Arginase I production in the tumor microenvironment by mature myeloid cells inhibits T-cell receptor expression and antigen-specific T-cell responses.

T cells infiltrating tumors have a decreased expression of signal transduction proteins, a diminished ability to proliferate, and a decreased production of cytokines. The mechanisms causing these changes have remained unclear. We demonstrated recently that peritoneal macrophages stimulated with interleukin 4 + interleukin 13 produce arginase I, which decreases the expression of the T-cell receptor CD3zeta chain and impairs T-cell responses. Using a 3LL murine lung carcinoma model we tested whether arginase I was produced in the tumor microenvironment and could decrease CD3zeta expression and impair T-cell function. The results show that a subpopulation of mature tumor-associated myeloid cells express high levels of arginase I, whereas tumor cells and infiltrating lymphocytes do not. Arginase I expression in the tumor was seen on day 7 after tumor injection. Tumor-associated myeloid cells also expressed high levels of cationic amino acid transporter 2B, which allowed them to rapidly incorporate L-Arginine (L-Arg) and deplete extracellular L-Arg in vitro. L-Arg depletion by tumor-associated myeloid cells blocked the re-expression of CD3zeta in stimulated T cells and inhibited antigen-specific proliferation of OT-1 and OT-2 cells. The injection of the arginase inhibitor N-hydroxy-nor-L-Arg blocked growth of s.c. 3LL lung carcinoma in mice. High levels of arginase I were also found in tumor samples of patients with non-small cell carcinoma. Therefore, arginase I production by mature myeloid cells in the tumor microenvironment may be a central mechanism for tumor evasion and may represent a target for new therapies.

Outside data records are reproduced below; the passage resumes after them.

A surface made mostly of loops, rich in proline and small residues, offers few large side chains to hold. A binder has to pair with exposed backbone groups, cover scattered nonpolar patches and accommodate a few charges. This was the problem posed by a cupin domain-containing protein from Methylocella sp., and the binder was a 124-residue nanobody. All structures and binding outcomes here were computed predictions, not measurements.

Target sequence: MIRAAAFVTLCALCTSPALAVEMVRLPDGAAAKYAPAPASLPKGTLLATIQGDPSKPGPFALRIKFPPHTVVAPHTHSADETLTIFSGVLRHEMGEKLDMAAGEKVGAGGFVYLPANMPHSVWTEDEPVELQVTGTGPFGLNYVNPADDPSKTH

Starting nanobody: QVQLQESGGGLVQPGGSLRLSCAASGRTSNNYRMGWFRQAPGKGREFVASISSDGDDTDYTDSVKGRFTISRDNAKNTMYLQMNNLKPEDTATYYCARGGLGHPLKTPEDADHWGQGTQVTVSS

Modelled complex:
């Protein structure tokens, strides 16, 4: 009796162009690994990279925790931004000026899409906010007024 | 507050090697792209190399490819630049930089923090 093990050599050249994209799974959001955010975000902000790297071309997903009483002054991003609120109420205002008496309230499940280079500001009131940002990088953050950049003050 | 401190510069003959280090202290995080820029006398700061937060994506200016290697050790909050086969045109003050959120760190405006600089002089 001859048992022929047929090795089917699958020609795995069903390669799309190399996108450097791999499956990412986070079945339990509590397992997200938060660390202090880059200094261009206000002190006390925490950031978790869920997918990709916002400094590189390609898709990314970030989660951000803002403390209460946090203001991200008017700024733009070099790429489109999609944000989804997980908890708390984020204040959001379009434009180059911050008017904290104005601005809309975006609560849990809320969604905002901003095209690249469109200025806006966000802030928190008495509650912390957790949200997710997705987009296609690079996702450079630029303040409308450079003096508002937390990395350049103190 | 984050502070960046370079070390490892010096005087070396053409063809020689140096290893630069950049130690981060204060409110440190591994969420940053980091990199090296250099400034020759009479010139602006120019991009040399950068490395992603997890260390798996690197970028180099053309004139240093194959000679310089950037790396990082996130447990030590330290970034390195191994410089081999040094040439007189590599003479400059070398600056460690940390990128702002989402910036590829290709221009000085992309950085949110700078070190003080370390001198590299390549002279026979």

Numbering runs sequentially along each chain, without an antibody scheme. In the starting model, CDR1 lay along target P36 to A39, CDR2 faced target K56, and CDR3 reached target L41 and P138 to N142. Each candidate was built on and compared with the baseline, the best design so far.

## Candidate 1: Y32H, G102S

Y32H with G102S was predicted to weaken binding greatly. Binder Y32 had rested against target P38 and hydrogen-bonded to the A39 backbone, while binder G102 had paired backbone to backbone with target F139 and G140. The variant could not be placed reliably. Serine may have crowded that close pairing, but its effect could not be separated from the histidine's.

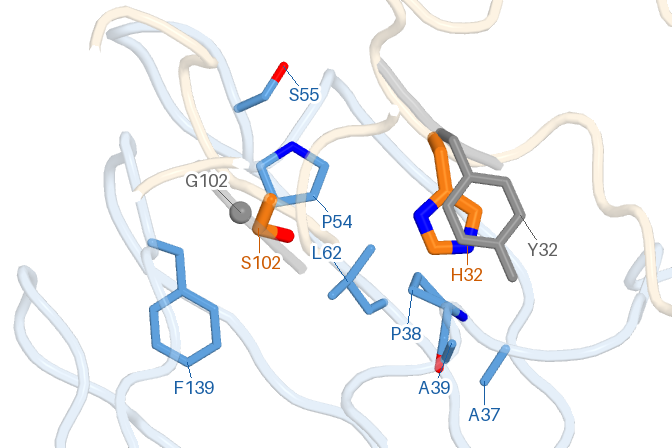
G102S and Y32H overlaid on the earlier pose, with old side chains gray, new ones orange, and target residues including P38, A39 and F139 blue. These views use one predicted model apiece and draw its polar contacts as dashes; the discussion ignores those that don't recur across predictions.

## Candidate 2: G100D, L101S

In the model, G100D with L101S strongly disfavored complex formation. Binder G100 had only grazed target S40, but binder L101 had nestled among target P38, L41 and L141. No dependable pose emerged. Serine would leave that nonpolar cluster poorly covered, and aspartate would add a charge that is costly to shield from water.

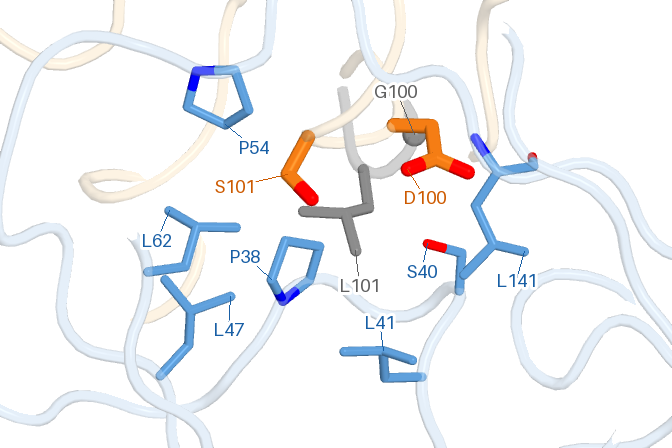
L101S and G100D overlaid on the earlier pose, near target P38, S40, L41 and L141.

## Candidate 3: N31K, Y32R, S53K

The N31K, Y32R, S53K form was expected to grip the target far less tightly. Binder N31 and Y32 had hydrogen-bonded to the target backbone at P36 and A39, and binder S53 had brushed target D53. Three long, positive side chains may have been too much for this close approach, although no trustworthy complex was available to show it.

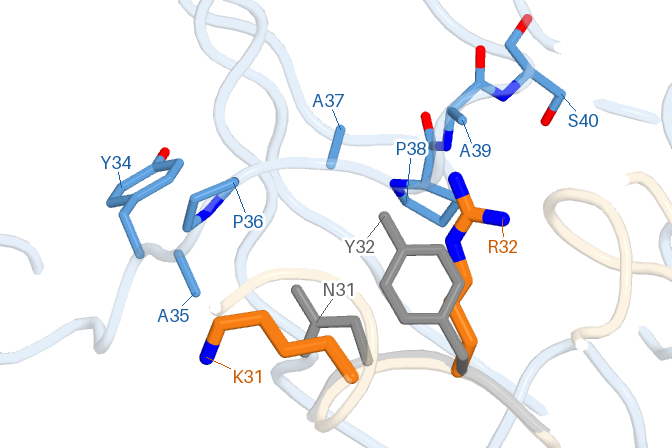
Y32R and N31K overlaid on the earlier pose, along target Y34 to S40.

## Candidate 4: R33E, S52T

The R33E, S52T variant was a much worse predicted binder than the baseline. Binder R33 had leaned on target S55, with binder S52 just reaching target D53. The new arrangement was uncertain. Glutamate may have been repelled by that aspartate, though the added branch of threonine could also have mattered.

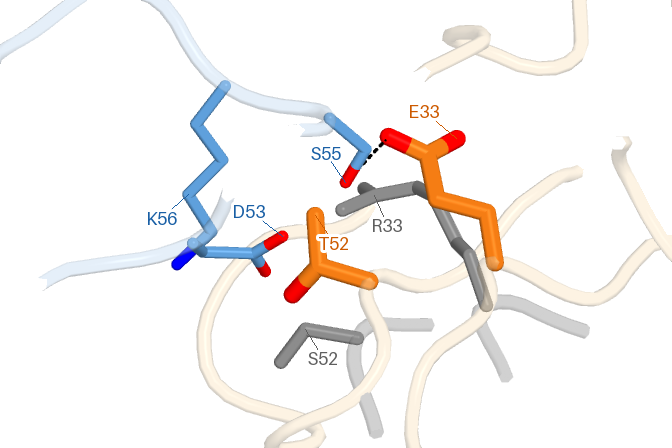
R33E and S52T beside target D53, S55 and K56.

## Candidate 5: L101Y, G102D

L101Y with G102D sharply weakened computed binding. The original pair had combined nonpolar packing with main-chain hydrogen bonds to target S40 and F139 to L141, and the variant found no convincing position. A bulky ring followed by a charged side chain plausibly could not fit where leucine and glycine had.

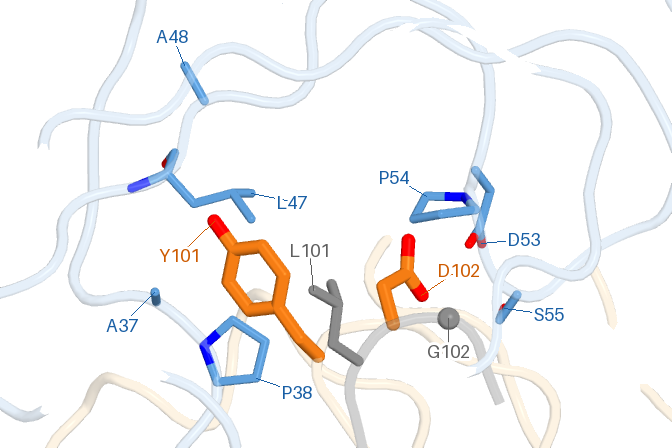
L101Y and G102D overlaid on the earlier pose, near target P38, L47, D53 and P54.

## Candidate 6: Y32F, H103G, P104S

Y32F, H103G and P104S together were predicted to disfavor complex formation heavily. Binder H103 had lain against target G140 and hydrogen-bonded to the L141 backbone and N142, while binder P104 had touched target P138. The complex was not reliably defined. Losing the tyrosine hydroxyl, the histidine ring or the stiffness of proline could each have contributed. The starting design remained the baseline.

L-arginine consumption by macrophages modulates the expression of CD3 zeta chain in T lymphocytes.

L-Arginine plays a central role in the normal function of several organs including the immune system. It is metabolized in macrophages by inducible nitric oxide synthase to produce nitric oxide, important in the cytotoxic mechanisms, and by arginase I (ASE I) and arginase II (ASE II) to synthesize L-ornithine and urea, the first being the precursor for the production of polyamines needed for cell proliferation. L-Arginine availability can modulate T cell function. Human T cells stimulated and cultured in the absence of L-arginine lose the expression of the TCR zeta-chain (CD3zeta) and have an impaired proliferation and a decreased cytokine production. The aim of this work was to test whether activated macrophages could modulate extracellular levels of L-arginine and alter T cell function, and to determine which metabolic pathway was responsible for this event. The results show that macrophages stimulated with IL-4 + IL-13 up-regulate ASE I and cationic amino acid transporter 2B, causing a rapid reduction of extracellular levels of L-arginine and inducing decreased expression of CD3zeta and diminished proliferation in normal T lymphocytes. Competitive inhibitors of ASE I or the addition of excess L-arginine lead to the re-expression of CD3zeta and recovery of T cell proliferation. In contrast, inducible nitric oxide synthase or ASE II failed to significantly reduce the extracellular levels of L-arginine and modulate CD3zeta expression. These results may provide new insights into the mechanisms leading to T cell dysfunction and the down-regulation of CD3zeta in cancer and chronic infectious diseases.